管斌趙晶
改革開放四十年來,隨著人口紅利衰減、“中等收入陷阱”風險累積、國際經濟格局深刻調整等一系列內因與外因的作用,中國的 “后發優勢”逐漸消失,經濟發展進入 “新常態”。2015年,我國經濟的增長速度開始 “換擋”,發展前期刺激性政策的非良性后果逐漸爆發,經濟和社會的機構性分化日趨明顯。①2016年1月27日,中央財經領導小組第十二次會議召開,決定在我國分重點、分領域繼續推行供給側結構性改革。經過近一年的努力,截止2016年底,我國經濟發展速度有所回穩,下行壓力趨于緩解,各領域的積極增長因素都有明顯增多。②但是供給側的結構性問題和深層次的矛盾及風險仍然存在。這就意味著,我們要繼續實行供給側改革,擴大經濟結構調整的范圍,根治我國經濟結構中的矛盾和風險。

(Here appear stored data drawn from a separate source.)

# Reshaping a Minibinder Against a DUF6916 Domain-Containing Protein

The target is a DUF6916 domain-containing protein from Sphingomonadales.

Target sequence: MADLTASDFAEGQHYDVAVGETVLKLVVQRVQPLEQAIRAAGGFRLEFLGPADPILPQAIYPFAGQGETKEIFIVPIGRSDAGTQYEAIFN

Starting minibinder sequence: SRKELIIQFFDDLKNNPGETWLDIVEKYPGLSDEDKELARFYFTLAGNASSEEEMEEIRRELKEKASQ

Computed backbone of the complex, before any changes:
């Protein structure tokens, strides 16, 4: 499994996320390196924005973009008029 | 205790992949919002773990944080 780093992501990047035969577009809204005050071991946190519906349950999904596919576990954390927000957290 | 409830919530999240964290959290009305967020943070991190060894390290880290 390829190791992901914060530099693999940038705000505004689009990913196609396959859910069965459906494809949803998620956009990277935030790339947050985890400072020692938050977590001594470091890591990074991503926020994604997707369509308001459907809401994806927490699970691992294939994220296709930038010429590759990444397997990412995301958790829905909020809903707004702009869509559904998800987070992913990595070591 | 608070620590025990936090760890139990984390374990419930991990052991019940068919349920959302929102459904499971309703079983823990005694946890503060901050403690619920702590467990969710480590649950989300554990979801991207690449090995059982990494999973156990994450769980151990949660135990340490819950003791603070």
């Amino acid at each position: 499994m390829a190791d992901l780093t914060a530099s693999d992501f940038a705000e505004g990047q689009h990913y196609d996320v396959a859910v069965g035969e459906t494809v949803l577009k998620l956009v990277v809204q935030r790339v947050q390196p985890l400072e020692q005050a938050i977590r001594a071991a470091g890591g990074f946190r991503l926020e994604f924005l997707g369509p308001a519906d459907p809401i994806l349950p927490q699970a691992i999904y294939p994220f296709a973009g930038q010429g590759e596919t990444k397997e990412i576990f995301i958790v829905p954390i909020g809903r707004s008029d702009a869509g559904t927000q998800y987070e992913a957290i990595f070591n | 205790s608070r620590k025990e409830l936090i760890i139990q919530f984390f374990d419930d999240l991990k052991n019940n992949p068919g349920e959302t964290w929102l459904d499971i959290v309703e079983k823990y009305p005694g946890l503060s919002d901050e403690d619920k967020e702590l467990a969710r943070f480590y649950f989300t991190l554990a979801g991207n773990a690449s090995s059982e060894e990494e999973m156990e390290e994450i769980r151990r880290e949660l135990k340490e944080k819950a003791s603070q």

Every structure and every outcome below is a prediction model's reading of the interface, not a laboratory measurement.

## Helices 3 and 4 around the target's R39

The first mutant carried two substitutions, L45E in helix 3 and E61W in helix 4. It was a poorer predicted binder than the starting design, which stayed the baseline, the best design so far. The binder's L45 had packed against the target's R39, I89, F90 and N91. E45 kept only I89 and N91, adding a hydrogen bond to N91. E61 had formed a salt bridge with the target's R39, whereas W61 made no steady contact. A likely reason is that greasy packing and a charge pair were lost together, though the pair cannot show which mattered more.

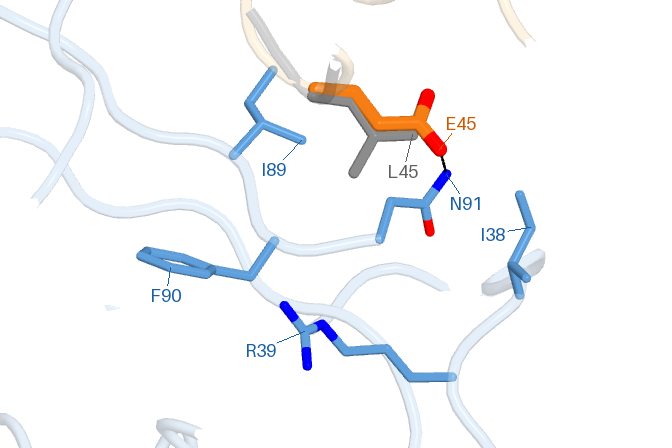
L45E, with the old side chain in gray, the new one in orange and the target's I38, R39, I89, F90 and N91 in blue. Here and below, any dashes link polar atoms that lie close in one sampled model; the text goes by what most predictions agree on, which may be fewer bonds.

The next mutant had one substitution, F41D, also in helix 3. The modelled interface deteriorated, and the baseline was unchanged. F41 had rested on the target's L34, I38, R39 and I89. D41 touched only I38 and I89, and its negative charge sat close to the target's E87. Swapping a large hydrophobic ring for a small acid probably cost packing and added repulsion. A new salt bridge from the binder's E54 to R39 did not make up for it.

2017年2月6日,《中共中央國務院關于深入推進農業供給側結構性改革加快培育農業農村發展新動能的若干意見》 (下文簡稱 “2017年中央1號文件”)發布,將供給側結構性矛盾確定為我國農業領域現階段的主要矛盾,認為供給側結構性矛盾主要表現為供給不足和供給過剩問題同時存在。除了繼續鎖定優化產品產業結構、推行綠色生產方式、強化農業科技驅動力等傳統的三農政策外,2017年中央1號文件也開出了農業供給側改革的新藥方——推廣政府和社會資本合作,撬動金融和社會資本更多投向農業農村。2017年中央1號文件的頒發,標志著政府與社會資本合作這一投融資模式將從城市基礎設施建設、公共服務供給等領域逐步擴張到農業領域。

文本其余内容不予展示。